La Última Bala en el Búnker: Las Horas Finales de Hitler
Dentro de la tumba de concreto donde el Tercer Reich exhaló su último aliento
El 30 de abril de 1945, Hitler murió en su búnker de Berlín mientras las tropas soviéticas se cerraban sobre él—poniendo fin a la Segunda Guerra Mundial en Europa.
El aire en el Führerbunker estaba cargado de humos de diésel, sudor y desesperación. A dieciséis metros bajo el jardín de la Cancillería del Reich, las paredes parecían cerrarse mientras la artillería soviética sacudía el polvo del techo de concreto. Era el 30 de abril de 1945, y el Reich de los mil años se había reducido a unas pocas habitaciones estrechas.
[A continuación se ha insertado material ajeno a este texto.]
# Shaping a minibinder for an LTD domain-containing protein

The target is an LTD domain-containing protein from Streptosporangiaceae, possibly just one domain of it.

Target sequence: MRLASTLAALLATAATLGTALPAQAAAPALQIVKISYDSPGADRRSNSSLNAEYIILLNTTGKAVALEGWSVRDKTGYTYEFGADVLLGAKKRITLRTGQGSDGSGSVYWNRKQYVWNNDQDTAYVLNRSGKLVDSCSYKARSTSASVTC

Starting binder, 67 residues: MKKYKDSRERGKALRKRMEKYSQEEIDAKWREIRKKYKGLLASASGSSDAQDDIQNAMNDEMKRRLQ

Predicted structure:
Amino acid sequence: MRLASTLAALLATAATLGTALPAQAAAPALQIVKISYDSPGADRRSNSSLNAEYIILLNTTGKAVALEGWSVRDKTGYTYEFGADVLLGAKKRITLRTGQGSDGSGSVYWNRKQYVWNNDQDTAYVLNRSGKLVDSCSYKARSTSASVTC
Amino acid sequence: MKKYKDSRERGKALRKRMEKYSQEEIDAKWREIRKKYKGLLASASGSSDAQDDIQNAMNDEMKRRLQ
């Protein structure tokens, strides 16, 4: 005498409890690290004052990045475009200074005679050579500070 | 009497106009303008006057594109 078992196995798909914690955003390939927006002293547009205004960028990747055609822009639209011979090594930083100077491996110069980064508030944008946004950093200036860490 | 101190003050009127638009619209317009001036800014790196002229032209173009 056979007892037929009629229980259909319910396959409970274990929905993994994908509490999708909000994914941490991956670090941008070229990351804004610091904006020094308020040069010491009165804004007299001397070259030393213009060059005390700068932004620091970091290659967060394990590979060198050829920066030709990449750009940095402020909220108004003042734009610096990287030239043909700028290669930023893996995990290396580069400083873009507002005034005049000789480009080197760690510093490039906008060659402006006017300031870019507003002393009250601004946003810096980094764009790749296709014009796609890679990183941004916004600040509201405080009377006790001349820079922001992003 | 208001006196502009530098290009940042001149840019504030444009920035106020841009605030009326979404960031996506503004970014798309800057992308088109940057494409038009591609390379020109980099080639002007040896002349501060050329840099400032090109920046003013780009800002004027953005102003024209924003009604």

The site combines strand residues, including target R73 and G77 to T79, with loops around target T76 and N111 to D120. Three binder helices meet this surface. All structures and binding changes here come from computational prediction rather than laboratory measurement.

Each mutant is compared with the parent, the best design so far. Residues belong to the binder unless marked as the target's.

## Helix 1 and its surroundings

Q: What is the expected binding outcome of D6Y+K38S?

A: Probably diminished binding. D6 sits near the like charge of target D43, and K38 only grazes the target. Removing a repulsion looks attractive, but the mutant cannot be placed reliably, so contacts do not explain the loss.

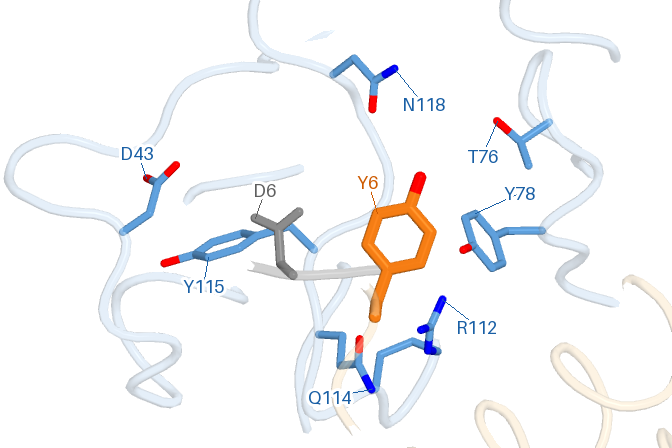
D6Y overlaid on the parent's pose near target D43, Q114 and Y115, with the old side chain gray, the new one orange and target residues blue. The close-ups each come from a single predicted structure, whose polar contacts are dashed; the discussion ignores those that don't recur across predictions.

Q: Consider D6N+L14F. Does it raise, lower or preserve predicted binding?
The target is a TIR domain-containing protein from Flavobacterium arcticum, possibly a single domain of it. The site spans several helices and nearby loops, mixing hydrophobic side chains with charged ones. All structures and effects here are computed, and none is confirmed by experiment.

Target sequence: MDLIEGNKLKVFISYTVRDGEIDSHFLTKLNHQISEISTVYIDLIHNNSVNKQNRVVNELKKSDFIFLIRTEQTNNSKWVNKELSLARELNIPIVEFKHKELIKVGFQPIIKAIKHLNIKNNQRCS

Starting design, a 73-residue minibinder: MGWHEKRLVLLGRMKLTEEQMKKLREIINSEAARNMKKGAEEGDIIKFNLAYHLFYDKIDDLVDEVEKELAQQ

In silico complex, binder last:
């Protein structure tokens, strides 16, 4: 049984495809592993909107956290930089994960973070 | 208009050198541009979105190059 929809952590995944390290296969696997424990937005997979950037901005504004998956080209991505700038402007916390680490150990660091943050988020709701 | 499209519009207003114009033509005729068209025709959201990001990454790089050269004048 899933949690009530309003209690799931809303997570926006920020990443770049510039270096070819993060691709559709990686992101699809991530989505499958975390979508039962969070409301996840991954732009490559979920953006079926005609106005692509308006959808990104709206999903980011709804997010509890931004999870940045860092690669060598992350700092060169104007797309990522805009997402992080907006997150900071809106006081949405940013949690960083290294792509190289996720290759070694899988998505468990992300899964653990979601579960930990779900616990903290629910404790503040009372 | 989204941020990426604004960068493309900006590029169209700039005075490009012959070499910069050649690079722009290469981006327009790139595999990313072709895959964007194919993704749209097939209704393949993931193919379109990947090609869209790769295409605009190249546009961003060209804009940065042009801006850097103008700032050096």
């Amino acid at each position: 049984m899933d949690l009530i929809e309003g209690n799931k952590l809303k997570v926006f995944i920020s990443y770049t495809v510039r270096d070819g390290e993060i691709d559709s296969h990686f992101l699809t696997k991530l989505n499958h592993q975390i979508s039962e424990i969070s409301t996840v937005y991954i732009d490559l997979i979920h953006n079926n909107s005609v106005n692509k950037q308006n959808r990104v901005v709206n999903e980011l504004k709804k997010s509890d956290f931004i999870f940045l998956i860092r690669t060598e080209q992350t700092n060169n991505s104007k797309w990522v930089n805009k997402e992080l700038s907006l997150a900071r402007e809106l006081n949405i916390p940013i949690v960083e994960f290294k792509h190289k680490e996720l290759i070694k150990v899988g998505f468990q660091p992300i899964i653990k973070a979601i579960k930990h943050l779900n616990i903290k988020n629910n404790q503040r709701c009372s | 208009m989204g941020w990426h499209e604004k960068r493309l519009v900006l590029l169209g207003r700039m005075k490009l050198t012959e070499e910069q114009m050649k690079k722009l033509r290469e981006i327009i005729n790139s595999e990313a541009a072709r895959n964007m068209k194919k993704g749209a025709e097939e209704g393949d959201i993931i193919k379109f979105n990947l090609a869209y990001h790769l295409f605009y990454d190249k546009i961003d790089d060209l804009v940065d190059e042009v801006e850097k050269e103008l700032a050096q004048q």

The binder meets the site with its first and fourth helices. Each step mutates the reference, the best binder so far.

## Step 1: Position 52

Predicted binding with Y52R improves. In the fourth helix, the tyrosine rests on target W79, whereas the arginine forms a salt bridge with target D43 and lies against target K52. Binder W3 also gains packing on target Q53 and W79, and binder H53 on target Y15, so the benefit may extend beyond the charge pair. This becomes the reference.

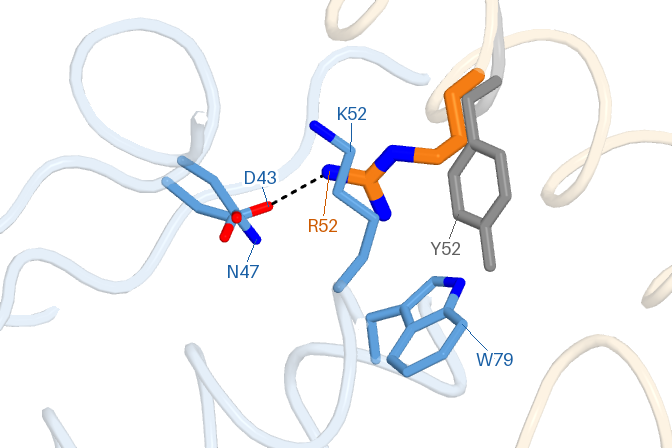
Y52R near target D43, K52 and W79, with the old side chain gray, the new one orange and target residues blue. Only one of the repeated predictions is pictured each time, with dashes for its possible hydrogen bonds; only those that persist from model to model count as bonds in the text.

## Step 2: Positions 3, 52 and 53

Adolf Hitler, ahora una sombra temblorosa del hombre que una vez había comandado continentes, se había casado con Eva Braun apenas unas horas antes en una extraña ceremonia civil. Los testigos—Goebbels, Bormann, unos pocos oficiales leales—permanecieron en un silencio atónito mientras se servía champán entre las ruinas de un imperio.
Para las 3:30 de esa tarde, los recién casados se retiraron al estudio privado de Hitler. Su ayuda de cámara, Heinz Linge, esperaba afuera junto con el adjunto de las SS Otto Günsche. Las tropas soviéticas estaban ahora a menos de 500 metros. Adentro, Eva Braun mordió una cápsula de cianuro. Hitler levantó su pistola Walther PPK calibre 7.65mm hacia su sien derecha.
El disparo único resonó por los pasillos del búnker.
💡 La asistente del dentista de Hitler fue encarcelada por los soviéticos durante casi 10 años simplemente porque podía identificar sus restos a través de registros dentales.